# Problem description:
The whole listing that follows is to be restated word for word, images excluded.

# Provided data:
______________________________

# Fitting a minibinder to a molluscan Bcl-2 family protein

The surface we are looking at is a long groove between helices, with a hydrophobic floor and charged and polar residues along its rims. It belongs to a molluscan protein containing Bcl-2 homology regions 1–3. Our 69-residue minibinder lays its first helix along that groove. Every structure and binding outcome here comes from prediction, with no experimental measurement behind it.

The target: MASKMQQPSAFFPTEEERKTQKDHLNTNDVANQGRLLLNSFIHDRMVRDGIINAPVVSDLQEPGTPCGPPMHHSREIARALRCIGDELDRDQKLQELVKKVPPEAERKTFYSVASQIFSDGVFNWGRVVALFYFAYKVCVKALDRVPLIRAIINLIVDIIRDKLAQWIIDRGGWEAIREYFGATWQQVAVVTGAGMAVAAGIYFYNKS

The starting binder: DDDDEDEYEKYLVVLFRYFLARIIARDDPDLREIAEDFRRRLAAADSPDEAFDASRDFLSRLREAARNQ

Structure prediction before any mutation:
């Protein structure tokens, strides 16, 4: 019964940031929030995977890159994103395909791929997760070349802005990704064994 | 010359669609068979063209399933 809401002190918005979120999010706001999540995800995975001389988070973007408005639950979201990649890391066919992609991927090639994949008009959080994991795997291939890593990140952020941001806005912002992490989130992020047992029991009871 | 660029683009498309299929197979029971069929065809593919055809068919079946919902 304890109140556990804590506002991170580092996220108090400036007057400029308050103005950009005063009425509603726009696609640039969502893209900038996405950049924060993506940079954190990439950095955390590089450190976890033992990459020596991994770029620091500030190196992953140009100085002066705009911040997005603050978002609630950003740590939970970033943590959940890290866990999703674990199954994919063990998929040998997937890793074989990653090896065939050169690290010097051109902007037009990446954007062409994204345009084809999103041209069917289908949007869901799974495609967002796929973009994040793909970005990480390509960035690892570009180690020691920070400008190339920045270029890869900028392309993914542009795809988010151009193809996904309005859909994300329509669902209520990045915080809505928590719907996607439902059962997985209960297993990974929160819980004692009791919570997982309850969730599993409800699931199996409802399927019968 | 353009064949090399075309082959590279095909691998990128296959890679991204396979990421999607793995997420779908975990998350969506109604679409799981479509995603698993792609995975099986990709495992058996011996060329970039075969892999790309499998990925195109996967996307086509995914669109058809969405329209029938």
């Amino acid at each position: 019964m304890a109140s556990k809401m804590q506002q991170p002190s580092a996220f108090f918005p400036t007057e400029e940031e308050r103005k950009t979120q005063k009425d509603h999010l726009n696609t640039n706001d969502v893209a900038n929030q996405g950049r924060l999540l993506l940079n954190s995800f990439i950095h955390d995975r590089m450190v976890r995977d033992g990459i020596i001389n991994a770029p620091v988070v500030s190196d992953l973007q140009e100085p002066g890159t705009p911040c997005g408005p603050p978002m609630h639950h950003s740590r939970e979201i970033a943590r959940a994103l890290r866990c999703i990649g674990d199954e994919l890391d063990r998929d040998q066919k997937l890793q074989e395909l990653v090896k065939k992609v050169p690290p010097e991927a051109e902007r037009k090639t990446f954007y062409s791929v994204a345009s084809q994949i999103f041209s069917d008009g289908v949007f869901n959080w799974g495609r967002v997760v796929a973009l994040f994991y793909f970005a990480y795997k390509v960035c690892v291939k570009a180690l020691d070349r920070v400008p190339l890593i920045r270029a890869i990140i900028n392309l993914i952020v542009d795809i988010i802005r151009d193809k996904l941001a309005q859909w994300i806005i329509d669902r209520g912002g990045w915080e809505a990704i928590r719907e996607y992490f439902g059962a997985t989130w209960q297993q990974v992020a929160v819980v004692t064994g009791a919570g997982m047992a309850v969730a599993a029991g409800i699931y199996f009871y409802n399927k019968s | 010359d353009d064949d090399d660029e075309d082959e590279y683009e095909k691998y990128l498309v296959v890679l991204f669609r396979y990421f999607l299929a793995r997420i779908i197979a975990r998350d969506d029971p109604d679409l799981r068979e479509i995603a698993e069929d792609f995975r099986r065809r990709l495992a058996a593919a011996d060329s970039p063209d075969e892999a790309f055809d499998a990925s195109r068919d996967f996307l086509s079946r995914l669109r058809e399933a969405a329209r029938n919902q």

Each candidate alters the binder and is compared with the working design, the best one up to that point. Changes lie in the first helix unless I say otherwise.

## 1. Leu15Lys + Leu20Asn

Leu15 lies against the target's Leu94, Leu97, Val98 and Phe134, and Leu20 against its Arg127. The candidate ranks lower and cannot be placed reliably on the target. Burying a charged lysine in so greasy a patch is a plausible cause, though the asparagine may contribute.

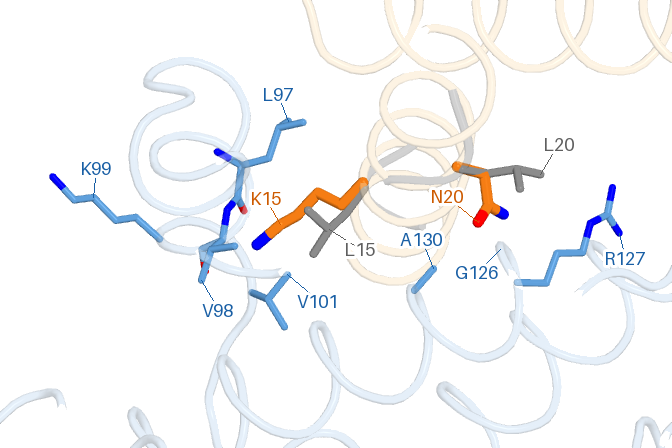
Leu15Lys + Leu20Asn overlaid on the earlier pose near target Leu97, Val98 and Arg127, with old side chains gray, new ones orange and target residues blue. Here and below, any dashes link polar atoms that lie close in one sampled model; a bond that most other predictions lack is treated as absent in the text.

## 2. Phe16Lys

______________________________

# Response to the exercise:
# Fitting a minibinder to a molluscan Bcl-2 family protein

The surface we are looking at is a long groove between helices, with a hydrophobic floor and charged and polar residues along its rims. It belongs to a molluscan protein containing Bcl-2 homology regions 1–3. Our 69-residue minibinder lays its first helix along that groove. Every structure and binding outcome here comes from prediction, with no experimental measurement behind it.

The target: MASKMQQPSAFFPTEEERKTQKDHLNTNDVANQGRLLLNSFIHDRMVRDGIINAPVVSDLQEPGTPCGPPMHHSREIARALRCIGDELDRDQKLQELVKKVPPEAERKTFYSVASQIFSDGVFNWGRVVALFYFAYKVCVKALDRVPLIRAIINLIVDIIRDKLAQWIIDRGGWEAIREYFGATWQQVAVVTGAGMAVAAGIYFYNKS

The starting binder: DDDDEDEYEKYLVVLFRYFLARIIARDDPDLREIAEDFRRRLAAADSPDEAFDASRDFLSRLREAARNQ

Structure prediction before any mutation:
């Protein structure tokens, strides 16, 4: 019964940031929030995977890159994103395909791929997760070349802005990704064994 | 010359669609068979063209399933 809401002190918005979120999010706001999540995800995975001389988070973007408005639950979201990649890391066919992609991927090639994949008009959080994991795997291939890593990140952020941001806005912002992490989130992020047992029991009871 | 660029683009498309299929197979029971069929065809593919055809068919079946919902 304890109140556990804590506002991170580092996220108090400036007057400029308050103005950009005063009425509603726009696609640039969502893209900038996405950049924060993506940079954190990439950095955390590089450190976890033992990459020596991994770029620091500030190196992953140009100085002066705009911040997005603050978002609630950003740590939970970033943590959940890290866990999703674990199954994919063990998929040998997937890793074989990653090896065939050169690290010097051109902007037009990446954007062409994204345009084809999103041209069917289908949007869901799974495609967002796929973009994040793909970005990480390509960035690892570009180690020691920070400008190339920045270029890869900028392309993914542009795809988010151009193809996904309005859909994300329509669902209520990045915080809505928590719907996607439902059962997985209960297993990974929160819980004692009791919570997982309850969730599993409800699931199996409802399927019968 | 353009064949090399075309082959590279095909691998990128296959890679991204396979990421999607793995997420779908975990998350969506109604679409799981479509995603698993792609995975099986990709495992058996011996060329970039075969892999790309499998990925195109996967996307086509995914669109058809969405329209029938």
């Amino acid at each position: 019964m304890a109140s556990k809401m804590q506002q991170p002190s580092a996220f108090f918005p400036t007057e400029e940031e308050r103005k950009t979120q005063k009425d509603h999010l726009n696609t640039n706001d969502v893209a900038n929030q996405g950049r924060l999540l993506l940079n954190s995800f990439i950095h955390d995975r590089m450190v976890r995977d033992g990459i020596i001389n991994a770029p620091v988070v500030s190196d992953l973007q140009e100085p002066g890159t705009p911040c997005g408005p603050p978002m609630h639950h950003s740590r939970e979201i970033a943590r959940a994103l890290r866990c999703i990649g674990d199954e994919l890391d063990r998929d040998q066919k997937l890793q074989e395909l990653v090896k065939k992609v050169p690290p010097e991927a051109e902007r037009k090639t990446f954007y062409s791929v994204a345009s084809q994949i999103f041209s069917d008009g289908v949007f869901n959080w799974g495609r967002v997760v796929a973009l994040f994991y793909f970005a990480y795997k390509v960035c690892v291939k570009a180690l020691d070349r920070v400008p190339l890593i920045r270029a890869i990140i900028n392309l993914i952020v542009d795809i988010i802005r151009d193809k996904l941001a309005q859909w994300i806005i329509d669902r209520g912002g990045w915080e809505a990704i928590r719907e996607y992490f439902g059962a997985t989130w209960q297993q990974v992020a929160v819980v004692t064994g009791a919570g997982m047992a309850v969730a599993a029991g409800i699931y199996f009871y409802n399927k019968s | 010359d353009d064949d090399d660029e075309d082959e590279y683009e095909k691998y990128l498309v296959v890679l991204f669609r396979y990421f999607l299929a793995r997420i779908i197979a975990r998350d969506d029971p109604d679409l799981r068979e479509i995603a698993e069929d792609f995975r099986r065809r990709l495992a058996a593919a011996d060329s970039p063209d075969e892999a790309f055809d499998a990925s195109r068919d996967f996307l086509s079946r995914l669109r058809e399933a969405a329209r029938n919902q």

Each candidate alters the binder and is compared with the working design, the best one up to that point. Changes lie in the first helix unless I say otherwise.

## 1. Leu15Lys + Leu20Asn

Leu15 lies against the target's Leu94, Leu97, Val98 and Phe134, and Leu20 against its Arg127. The candidate ranks lower and cannot be placed reliably on the target. Burying a charged lysine in so greasy a patch is a plausible cause, though the asparagine may contribute.

Leu15Lys + Leu20Asn overlaid on the earlier pose near target Leu97, Val98 and Arg127, with old side chains gray, new ones orange and target residues blue. Here and below, any dashes link polar atoms that lie close in one sampled model; a bond that most other predictions lack is treated as absent in the text.

## 2. Phe16Lys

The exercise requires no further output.